聽到這人提手上的鐲子,席明月一下呆在那裡,是吳均,是吳均恨自己壞了他的事,故意來毀自己的清白,可這裡面的關節又如何跟賈連城說的清?
賈連城聽那男人說的詳細,再看席明月那手足無措的樣子,心中火起,一把捋下她腕上的鐲子扔到地上,“還給你,給我滾!”
“我的鐲子,那不是,”席明月看到那幾個人飛速撿了鐲子就跑,急忙要追,那裡面可有自己的一千兩銀子,她後半生一切籌謀可都要靠着這一千兩銀子了。
“你還有臉追?”賈連城恨不得給席明月一巴掌,“還不快滾回去!”
自己竟然爲了這麼個女人,惹妻子與自己離心。
“唉,我的命喲,這都是什麼事喲,”一進家門溫氏就兜頭給了賈連城幾巴掌,“你若是還想認我這個娘,就和你媳婦好好過,敢再有半點外心,小心我請了家法收拾你!”
“母親,嫂子,”賈蓮碧一早就等着消息了,自從昨日事發,賈蓮碧就知道自己完了,雖然她已經定了親,葉睞娘不可能再拿她的婚事做文章,但她想要的嫁妝,怕是再難增添了,真真是偷雞不成反蝕一把米,賈蓮碧氣的在家裡罵了席明月一夜,那個賤人竟然爲了謀四少奶奶的位置害了自己。
葉睞娘冷冷的看了一臉小心的賈蓮碧一眼,現在知道害怕了,如今她與席明月勾結誣陷自己的供詞就在自己手裡捏着,還管她翻不翻什麼花樣,“是四小姐,四小姐這些日子與席姑娘裡應外合的算計我,怕是累的很了,我看還是好好呆在自己房裡繡嫁妝吧,我這個嫂子到底是個外人,也不好罰你,只是要告訴你,別人人嫁妝,還是少惦記的好。”
“娘,”賈蓮碧從來沒有在葉睞娘口裡聽到過重話,如今她竟然當着下人的面這麼說自己,賈蓮碧不由紅了眼眶,現在她真的害怕了,“你看嫂子~”
“碧娘,”兒媳當着自己的面和女兒這麼說話,顯然是動了真怒,溫氏也有些心虛,若擱在賈家老宅,這樣的姑娘不打死也會送到庵堂裡贖自己的罪過,“你先回去歇着吧,以後那個席明月就不要見了,那不是個好貨,可憐我的女兒,竟然讓她誤了~”

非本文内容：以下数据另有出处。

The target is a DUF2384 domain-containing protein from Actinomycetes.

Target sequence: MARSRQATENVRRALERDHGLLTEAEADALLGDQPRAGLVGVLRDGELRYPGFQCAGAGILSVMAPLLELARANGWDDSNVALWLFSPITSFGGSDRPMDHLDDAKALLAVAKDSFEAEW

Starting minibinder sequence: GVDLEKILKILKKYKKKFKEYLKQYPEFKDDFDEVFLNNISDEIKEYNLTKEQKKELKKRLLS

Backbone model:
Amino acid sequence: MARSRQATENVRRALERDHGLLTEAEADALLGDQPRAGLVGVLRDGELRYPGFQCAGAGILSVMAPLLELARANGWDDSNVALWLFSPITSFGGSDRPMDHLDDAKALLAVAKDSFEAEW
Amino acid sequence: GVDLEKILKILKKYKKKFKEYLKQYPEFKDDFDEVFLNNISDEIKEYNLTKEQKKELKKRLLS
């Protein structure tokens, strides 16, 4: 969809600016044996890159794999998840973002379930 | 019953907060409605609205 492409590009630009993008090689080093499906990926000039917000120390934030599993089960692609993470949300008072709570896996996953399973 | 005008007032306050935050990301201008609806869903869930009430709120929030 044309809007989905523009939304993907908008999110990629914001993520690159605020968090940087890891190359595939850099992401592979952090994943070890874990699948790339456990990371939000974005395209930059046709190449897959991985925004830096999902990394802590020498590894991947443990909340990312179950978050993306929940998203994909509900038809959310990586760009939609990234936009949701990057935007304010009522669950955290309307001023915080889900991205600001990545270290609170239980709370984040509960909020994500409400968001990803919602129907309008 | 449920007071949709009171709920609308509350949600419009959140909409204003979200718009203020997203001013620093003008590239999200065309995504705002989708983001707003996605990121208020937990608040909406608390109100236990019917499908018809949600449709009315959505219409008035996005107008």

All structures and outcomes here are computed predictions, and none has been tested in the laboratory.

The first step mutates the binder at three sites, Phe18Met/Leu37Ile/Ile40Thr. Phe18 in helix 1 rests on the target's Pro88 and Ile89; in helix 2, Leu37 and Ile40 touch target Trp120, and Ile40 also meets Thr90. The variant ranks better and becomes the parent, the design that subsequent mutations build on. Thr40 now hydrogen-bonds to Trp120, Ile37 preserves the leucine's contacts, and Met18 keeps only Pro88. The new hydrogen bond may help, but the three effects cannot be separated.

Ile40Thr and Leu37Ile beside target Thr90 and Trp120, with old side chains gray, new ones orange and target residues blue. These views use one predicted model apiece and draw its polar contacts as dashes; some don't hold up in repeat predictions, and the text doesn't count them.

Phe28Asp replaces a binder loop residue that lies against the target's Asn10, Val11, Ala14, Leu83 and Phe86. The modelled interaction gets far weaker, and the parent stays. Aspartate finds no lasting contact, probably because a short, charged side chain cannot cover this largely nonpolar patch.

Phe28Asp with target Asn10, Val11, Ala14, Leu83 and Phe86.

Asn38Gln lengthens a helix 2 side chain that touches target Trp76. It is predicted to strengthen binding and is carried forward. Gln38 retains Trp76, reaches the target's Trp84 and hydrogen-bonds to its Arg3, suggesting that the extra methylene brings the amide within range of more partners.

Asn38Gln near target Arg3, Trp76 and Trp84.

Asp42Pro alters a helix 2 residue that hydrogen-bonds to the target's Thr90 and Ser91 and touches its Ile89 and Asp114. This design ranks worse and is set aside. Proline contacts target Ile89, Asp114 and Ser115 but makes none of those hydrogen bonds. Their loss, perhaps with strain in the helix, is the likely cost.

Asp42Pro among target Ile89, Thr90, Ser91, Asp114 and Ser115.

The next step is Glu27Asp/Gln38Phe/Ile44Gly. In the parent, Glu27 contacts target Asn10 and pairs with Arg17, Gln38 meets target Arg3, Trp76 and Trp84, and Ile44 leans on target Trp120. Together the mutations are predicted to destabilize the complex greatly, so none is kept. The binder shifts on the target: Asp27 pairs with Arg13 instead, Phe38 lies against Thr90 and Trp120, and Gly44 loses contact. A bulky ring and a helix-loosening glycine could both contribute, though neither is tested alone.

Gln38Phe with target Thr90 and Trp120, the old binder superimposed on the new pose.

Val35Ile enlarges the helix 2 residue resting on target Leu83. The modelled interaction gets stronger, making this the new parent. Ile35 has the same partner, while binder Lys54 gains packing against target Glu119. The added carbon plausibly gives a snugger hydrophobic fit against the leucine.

現在只有將所有的罪責推到席明月身上,女兒才能過了這一關,想到這裡溫氏心裡如壓了一塊大石,自己四房不爭氣,竟然落到看兒媳面色的地步,她委屈的望了望兒子,一向爭氣的兒子竟然捅了個這麼大的婁子出來,若是尋常的丫頭也倒罷了,竟然是席明月,媳婦現在連和離都說出口了,怕是哄她兒子還要很花一番心思,“城哥兒你好好跟媳婦賠罪,至於那個姓席的賤人,進門就進門了,只是以後你再不許見她,一個黃花大閨女怎麼會做出這種事?剛纔門口你也聽見了,我們賈家的臉都讓她丟盡了,你若聽孃的話,那樣的女人不要也罷,好好跟你媳婦過,嗯?”